Wednesday, January 18, 2017

Miss Peregrine's Home for Peculiar Children / Ransom Riggs / 382 pages

This is a wonderful young adult novel and series.  The vintage photographs are amazing and the way they are worked into the story is fantastic - though Riggs gets better at this as the novel goes on.  The first few pictures have a very obvious indication in the text that you are supposed to look for the picture and it's not always on the facing page.  This doesn't work as well for an audiobook, because you will want to look at the pictures as you read along.

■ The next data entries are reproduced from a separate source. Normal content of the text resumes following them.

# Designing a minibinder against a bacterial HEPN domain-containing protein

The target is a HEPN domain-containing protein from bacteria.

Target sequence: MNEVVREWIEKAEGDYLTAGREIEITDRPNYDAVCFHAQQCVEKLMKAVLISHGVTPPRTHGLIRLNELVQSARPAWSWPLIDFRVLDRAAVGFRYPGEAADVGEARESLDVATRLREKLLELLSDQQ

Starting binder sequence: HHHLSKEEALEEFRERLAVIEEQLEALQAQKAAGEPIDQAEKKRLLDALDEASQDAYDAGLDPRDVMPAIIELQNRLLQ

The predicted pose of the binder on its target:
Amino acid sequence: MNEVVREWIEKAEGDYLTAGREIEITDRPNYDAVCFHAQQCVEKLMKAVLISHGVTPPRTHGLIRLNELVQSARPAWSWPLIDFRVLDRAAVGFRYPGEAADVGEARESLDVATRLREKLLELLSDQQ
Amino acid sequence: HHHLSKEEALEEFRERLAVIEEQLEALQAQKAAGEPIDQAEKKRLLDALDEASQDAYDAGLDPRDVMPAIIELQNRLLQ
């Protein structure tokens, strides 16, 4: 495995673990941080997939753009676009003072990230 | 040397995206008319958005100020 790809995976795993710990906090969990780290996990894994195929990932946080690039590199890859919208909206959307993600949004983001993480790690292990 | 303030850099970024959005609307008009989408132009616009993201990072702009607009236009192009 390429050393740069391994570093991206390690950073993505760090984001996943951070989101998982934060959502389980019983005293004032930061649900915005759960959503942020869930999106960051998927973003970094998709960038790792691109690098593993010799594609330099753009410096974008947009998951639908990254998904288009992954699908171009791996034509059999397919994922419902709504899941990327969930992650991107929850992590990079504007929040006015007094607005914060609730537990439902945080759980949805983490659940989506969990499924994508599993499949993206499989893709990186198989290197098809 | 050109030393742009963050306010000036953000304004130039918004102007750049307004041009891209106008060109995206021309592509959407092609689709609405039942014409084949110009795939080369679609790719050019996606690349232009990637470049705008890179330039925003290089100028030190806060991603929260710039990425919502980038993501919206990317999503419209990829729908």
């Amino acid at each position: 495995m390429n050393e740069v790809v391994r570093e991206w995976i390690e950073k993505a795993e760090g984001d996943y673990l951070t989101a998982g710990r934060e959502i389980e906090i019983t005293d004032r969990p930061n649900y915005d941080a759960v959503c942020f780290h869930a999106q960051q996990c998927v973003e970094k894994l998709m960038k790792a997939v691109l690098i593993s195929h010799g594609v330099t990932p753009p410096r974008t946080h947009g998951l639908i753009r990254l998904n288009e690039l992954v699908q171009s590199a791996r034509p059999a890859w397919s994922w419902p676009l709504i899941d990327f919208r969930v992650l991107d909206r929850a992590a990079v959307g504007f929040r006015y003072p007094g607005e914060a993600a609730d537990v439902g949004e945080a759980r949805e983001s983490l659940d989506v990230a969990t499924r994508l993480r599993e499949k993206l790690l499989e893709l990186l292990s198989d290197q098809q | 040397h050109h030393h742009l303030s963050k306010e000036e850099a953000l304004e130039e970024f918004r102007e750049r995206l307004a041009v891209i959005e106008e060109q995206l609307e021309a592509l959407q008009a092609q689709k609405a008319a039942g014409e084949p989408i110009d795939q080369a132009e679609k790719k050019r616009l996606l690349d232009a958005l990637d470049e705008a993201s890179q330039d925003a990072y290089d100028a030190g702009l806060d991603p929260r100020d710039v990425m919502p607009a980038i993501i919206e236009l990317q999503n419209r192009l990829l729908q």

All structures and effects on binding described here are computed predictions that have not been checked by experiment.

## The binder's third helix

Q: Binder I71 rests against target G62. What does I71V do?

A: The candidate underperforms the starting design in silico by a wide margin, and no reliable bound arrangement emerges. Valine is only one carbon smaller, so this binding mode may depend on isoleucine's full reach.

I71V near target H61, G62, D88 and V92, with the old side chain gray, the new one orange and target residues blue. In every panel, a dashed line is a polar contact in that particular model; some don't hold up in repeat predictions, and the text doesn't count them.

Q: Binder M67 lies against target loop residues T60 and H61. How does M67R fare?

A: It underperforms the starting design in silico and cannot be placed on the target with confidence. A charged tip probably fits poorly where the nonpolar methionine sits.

16-year-old Jacob lead a normal, ordinary life.  His family is moderately wealthy.  He is taken care of, though a bit neglected - but he doesn't have a closest under the stairs for a room or anything like that. Then he gets a phone call to check on his grandfather, and finds his grandfather on the verge of death in the woods behind his home.  Jacob is the only one to hear his grandfather's cryptic last words and decides to try to find the magical island and the children's home his grandfather had always told him stories about.


The book is a little different from the movie.  Emma and Olive trade powers for the movie, but Jacob is still attracted to Emma.  The ending of the movie is so different from the book, that I get the feeling that the director stopped reading halfway through and just created his own ending.  Both the book and movie are very good, but they should not necessarily be compared to each other.